Of course there is a matter of the money to fund a mission like this. Many question the reasoning to spend money up in space when it could be used in education or social programs. According to Tyson, the federal government spends about half a penny on the dollar on NASA and about fifty times that on education and social programs. Another two percent on the education and social programs budget is not going to be solving problems anytime soon. Assuming the government can double NASA’s budget, some argue the risks are too high. Tyson quoted that the Shuttle program had a two percent fatality rate in its lifetime while the Apollo program had an eight percent fatality rate. However, who wants to risk their life “going boldly where hundreds have gone before… fund the mission to Mars and there’ll be a line of volunteers around the block… risk takers do live among us.”

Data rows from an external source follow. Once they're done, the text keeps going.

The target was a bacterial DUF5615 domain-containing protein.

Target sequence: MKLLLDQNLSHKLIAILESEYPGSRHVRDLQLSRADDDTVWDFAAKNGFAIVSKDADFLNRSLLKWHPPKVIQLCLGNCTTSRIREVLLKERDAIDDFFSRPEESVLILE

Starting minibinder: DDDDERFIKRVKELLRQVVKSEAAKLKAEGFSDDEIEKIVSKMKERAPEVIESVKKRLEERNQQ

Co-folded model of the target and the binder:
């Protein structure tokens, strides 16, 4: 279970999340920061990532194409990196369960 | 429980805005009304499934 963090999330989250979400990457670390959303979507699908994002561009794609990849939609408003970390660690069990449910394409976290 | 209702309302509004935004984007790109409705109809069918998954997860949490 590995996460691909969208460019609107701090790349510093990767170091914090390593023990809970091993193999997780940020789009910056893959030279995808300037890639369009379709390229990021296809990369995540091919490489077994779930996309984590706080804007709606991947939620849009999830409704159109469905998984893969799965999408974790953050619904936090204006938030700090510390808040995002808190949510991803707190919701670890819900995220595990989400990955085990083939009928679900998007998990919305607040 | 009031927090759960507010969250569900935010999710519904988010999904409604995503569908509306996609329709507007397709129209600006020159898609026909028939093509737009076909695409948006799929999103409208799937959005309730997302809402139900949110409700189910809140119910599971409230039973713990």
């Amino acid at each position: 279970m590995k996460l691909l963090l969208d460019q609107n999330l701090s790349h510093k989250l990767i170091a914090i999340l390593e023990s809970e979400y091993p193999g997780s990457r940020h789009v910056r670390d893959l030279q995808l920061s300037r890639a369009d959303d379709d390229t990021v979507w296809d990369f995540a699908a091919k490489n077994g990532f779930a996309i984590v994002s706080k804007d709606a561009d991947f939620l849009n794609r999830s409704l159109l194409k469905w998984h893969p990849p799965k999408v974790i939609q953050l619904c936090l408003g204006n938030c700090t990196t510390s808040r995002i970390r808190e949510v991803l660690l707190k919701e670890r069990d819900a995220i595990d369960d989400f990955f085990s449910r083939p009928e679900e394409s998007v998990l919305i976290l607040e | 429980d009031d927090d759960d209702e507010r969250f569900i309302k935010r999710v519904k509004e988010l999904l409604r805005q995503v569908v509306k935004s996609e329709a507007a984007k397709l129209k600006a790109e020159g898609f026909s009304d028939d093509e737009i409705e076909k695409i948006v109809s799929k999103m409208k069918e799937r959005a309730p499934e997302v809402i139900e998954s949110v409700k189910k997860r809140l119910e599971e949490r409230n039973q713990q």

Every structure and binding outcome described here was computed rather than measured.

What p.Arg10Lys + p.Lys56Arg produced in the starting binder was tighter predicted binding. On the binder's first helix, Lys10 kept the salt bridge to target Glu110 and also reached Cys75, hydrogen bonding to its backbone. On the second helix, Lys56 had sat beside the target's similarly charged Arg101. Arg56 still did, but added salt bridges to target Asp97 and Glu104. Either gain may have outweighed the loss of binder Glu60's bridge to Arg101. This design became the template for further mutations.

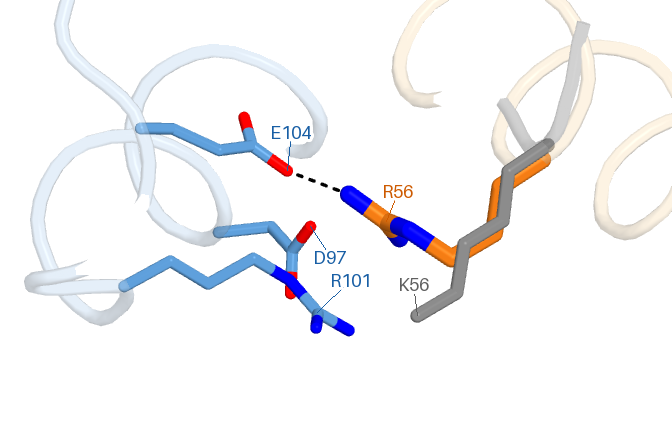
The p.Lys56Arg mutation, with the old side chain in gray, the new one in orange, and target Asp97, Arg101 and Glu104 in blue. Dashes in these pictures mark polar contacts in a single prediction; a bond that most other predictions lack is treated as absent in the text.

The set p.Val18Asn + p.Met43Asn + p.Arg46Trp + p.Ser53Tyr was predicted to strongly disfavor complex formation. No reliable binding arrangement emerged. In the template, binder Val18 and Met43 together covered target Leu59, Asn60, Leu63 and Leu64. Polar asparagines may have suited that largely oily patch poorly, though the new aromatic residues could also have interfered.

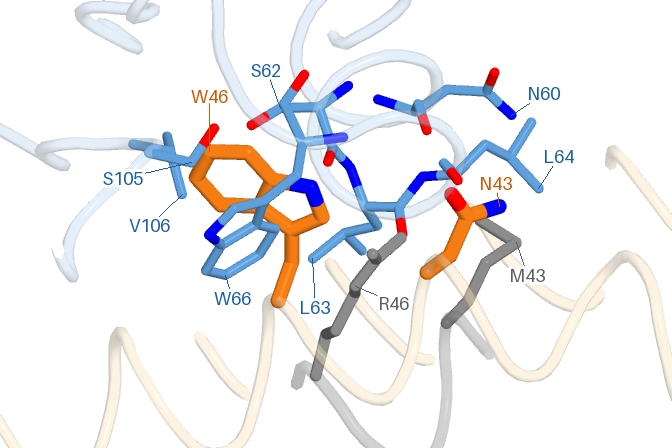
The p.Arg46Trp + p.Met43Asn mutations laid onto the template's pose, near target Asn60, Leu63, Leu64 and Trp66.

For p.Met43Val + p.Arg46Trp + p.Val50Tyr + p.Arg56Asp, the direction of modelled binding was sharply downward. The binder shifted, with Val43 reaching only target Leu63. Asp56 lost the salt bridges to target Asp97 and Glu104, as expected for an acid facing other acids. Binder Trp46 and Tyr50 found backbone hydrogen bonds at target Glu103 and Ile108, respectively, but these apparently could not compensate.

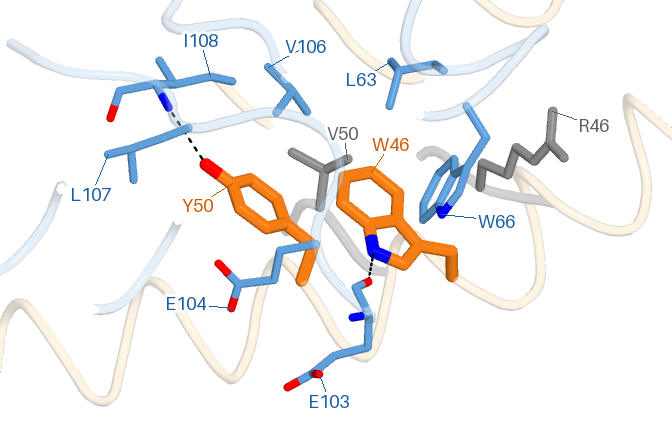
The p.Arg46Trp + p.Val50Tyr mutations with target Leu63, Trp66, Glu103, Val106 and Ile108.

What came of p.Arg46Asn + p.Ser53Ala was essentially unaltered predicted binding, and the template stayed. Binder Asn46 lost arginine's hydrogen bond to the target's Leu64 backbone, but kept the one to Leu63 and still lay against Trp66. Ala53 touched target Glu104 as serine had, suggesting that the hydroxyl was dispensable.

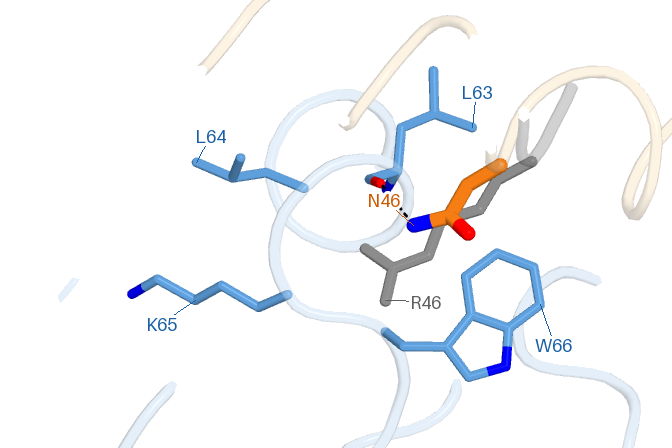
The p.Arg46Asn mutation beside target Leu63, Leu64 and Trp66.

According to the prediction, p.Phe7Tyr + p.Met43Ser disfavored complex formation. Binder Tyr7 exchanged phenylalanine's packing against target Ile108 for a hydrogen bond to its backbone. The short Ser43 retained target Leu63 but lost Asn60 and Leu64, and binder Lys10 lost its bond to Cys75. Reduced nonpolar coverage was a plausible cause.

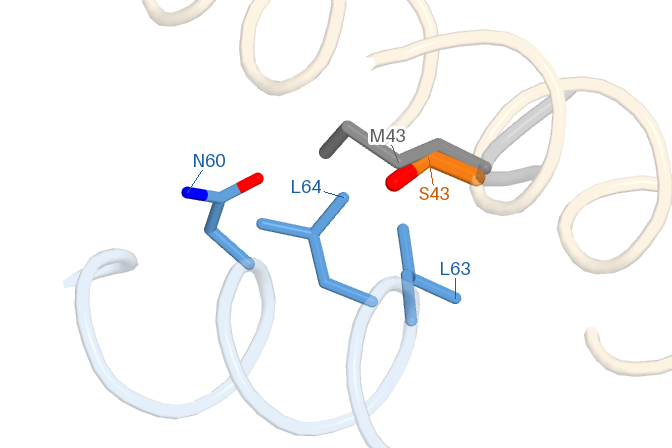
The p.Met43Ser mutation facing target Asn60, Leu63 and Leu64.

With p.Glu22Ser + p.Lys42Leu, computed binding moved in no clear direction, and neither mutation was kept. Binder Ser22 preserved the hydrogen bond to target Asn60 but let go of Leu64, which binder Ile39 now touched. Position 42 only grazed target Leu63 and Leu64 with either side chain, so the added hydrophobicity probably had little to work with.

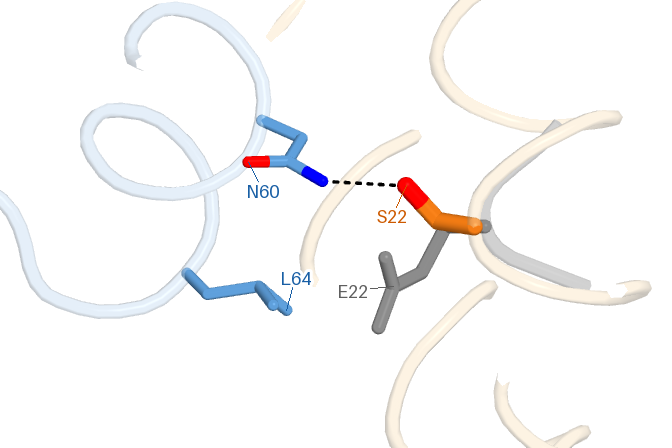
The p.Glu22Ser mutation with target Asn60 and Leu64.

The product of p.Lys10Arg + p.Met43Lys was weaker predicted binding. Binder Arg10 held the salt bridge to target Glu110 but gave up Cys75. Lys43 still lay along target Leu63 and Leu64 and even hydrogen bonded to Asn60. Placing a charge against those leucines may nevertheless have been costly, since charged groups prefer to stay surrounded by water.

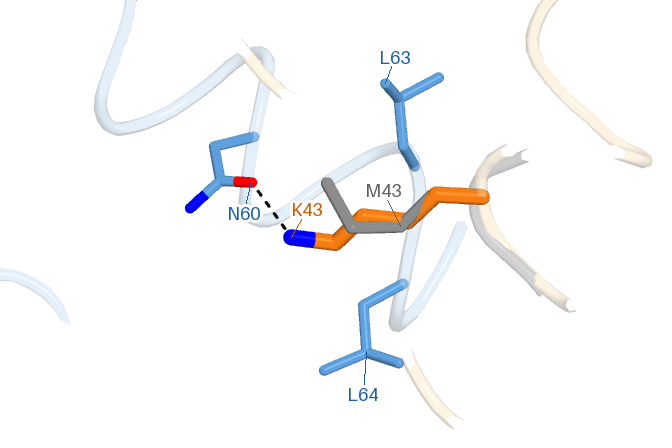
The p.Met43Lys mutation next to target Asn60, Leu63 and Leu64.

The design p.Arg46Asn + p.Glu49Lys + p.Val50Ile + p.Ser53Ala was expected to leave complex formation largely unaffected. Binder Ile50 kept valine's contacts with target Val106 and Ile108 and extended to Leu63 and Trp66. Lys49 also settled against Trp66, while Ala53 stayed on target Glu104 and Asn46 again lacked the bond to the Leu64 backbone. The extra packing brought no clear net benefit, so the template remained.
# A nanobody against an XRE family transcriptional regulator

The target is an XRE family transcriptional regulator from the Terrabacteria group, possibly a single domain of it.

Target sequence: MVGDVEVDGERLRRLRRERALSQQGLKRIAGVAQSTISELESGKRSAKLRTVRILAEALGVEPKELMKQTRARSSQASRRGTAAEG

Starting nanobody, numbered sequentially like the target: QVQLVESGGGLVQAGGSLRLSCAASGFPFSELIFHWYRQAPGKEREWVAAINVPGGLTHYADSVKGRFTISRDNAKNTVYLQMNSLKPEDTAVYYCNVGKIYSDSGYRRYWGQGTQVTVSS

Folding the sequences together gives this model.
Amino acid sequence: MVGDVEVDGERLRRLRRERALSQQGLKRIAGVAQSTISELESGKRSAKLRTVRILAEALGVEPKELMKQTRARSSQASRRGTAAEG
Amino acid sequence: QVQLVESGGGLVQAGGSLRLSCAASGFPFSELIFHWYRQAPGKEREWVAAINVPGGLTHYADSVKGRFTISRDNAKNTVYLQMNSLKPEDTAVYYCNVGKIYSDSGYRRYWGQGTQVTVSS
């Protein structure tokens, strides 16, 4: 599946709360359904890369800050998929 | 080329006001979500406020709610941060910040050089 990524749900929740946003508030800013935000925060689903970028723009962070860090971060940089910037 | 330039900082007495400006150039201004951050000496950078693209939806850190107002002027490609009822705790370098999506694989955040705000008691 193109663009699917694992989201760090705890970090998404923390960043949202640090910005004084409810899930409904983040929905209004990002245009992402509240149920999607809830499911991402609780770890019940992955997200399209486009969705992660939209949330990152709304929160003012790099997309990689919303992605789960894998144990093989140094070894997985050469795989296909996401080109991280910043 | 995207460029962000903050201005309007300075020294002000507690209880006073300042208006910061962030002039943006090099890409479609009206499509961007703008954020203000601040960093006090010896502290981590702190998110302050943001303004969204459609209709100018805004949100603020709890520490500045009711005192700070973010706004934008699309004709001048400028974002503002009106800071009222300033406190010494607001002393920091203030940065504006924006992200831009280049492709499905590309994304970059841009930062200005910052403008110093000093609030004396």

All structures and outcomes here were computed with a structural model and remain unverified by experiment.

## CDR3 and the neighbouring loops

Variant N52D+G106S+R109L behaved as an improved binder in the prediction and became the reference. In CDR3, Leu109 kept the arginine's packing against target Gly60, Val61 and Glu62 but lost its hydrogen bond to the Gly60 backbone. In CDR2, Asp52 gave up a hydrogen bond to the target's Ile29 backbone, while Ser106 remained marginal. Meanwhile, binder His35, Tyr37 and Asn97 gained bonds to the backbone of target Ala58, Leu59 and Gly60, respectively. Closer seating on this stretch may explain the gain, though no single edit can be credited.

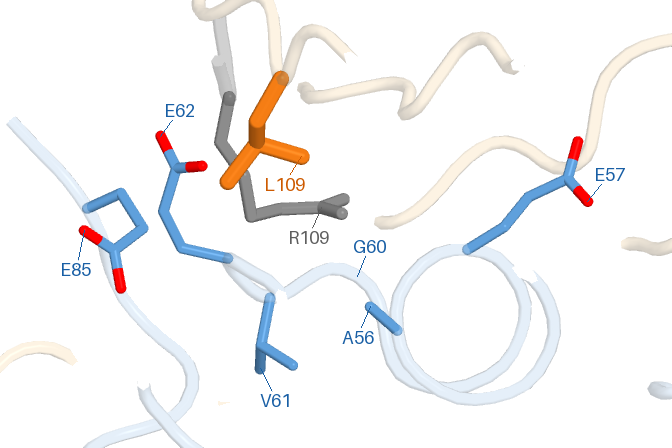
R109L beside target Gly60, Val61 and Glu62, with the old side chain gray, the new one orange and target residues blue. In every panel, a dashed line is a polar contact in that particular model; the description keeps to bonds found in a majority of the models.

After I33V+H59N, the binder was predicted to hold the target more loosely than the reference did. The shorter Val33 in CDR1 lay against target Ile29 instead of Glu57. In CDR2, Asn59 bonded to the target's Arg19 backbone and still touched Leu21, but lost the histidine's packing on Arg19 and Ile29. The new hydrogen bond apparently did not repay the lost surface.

The future risk takers, the astronauts, the mechanical engineers, the biologists, the electrical engineers, and the physicists are in schools across America. Tyson maintained it is not enough to get better math and science teachers because once the students come out of college, there are no jobs waiting for them. After all, who gets excited for a career in aerospace when the highlight of that career is to build a plane that is maybe ten percent more efficient? If a mission to Mars is funded, America can mold the future scientists and engineers and transform from a culture that is math and science hostile to one that is scientifically literate. The new wealth of jobs creates new industries that, because no other country has figured out, brings new wealth back to a nation.